[Required action] Pick every line out of the entries below that has the string "with", and copy it.

[Entries supplied]
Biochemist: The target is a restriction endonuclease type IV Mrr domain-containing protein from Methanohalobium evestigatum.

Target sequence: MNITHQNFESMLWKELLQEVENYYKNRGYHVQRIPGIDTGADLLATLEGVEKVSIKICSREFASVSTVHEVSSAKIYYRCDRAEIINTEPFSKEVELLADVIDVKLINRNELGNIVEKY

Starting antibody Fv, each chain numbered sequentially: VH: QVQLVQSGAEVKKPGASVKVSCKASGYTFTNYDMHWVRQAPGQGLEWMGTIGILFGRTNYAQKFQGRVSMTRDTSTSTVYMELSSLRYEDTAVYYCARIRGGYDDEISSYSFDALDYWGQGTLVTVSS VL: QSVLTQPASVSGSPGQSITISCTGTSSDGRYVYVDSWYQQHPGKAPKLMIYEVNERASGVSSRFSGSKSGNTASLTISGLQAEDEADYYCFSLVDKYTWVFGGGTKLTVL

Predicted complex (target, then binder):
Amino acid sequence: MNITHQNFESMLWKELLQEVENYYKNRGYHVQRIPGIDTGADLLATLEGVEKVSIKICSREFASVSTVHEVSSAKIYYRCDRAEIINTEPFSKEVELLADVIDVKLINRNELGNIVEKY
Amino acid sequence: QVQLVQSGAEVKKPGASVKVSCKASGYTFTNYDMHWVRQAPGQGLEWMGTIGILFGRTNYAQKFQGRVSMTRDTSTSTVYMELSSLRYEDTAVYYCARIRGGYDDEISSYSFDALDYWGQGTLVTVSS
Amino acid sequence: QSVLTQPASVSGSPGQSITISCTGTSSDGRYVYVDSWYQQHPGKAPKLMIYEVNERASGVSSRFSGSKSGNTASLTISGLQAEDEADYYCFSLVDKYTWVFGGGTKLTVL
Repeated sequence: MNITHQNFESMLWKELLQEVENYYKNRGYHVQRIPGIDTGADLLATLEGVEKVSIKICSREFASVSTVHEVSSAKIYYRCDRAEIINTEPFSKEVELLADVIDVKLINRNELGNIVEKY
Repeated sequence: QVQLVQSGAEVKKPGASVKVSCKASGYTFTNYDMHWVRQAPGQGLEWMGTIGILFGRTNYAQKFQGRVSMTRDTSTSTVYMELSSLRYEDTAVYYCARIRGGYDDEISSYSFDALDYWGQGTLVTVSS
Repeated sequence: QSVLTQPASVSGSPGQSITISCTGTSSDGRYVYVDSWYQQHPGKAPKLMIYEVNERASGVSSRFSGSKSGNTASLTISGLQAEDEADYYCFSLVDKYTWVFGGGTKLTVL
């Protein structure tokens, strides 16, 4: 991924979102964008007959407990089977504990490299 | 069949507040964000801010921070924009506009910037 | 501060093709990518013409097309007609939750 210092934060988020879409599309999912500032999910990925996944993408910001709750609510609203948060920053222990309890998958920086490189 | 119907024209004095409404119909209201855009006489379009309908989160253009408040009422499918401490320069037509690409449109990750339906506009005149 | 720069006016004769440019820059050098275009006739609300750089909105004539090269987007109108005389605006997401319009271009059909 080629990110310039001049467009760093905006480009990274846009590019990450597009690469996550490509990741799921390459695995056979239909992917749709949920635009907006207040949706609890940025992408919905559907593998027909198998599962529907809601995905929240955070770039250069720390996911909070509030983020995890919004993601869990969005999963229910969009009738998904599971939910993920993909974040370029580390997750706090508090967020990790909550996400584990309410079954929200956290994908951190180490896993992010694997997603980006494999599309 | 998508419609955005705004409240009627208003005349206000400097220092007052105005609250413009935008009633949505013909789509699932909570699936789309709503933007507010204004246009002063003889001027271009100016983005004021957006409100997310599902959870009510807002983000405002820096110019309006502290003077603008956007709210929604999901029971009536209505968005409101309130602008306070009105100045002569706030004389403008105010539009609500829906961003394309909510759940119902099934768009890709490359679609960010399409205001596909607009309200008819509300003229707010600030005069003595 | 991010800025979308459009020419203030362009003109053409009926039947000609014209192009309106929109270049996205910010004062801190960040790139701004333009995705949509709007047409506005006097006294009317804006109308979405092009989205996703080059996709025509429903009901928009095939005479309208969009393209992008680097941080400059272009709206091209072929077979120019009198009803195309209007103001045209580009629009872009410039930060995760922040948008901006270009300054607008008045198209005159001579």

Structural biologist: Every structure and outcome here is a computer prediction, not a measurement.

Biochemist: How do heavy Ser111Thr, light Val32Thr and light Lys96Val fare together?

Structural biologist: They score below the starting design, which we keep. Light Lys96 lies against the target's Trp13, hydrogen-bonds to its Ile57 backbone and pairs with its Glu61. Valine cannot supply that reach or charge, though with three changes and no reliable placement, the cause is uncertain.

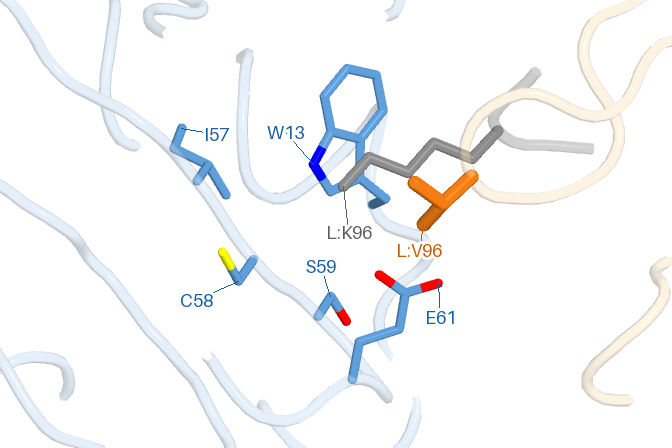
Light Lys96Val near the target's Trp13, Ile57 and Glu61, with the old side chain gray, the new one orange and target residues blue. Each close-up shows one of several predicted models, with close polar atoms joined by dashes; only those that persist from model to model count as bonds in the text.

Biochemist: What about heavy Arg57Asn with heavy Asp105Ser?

[Solution]
Structural biologist: They score below the starting design, which we keep. Light Lys96 lies against the target's Trp13, hydrogen-bonds to its Ile57 backbone and pairs with its Glu61. Valine cannot supply that reach or charge, though with three changes and no reliable placement, the cause is uncertain.
Light Lys96Val near the target's Trp13, Ile57 and Glu61, with the old side chain gray, the new one orange and target residues blue. Each close-up shows one of several predicted models, with close polar atoms joined by dashes; only those that persist from model to model count as bonds in the text.
Biochemist: What about heavy Arg57Asn with heavy Asp105Ser?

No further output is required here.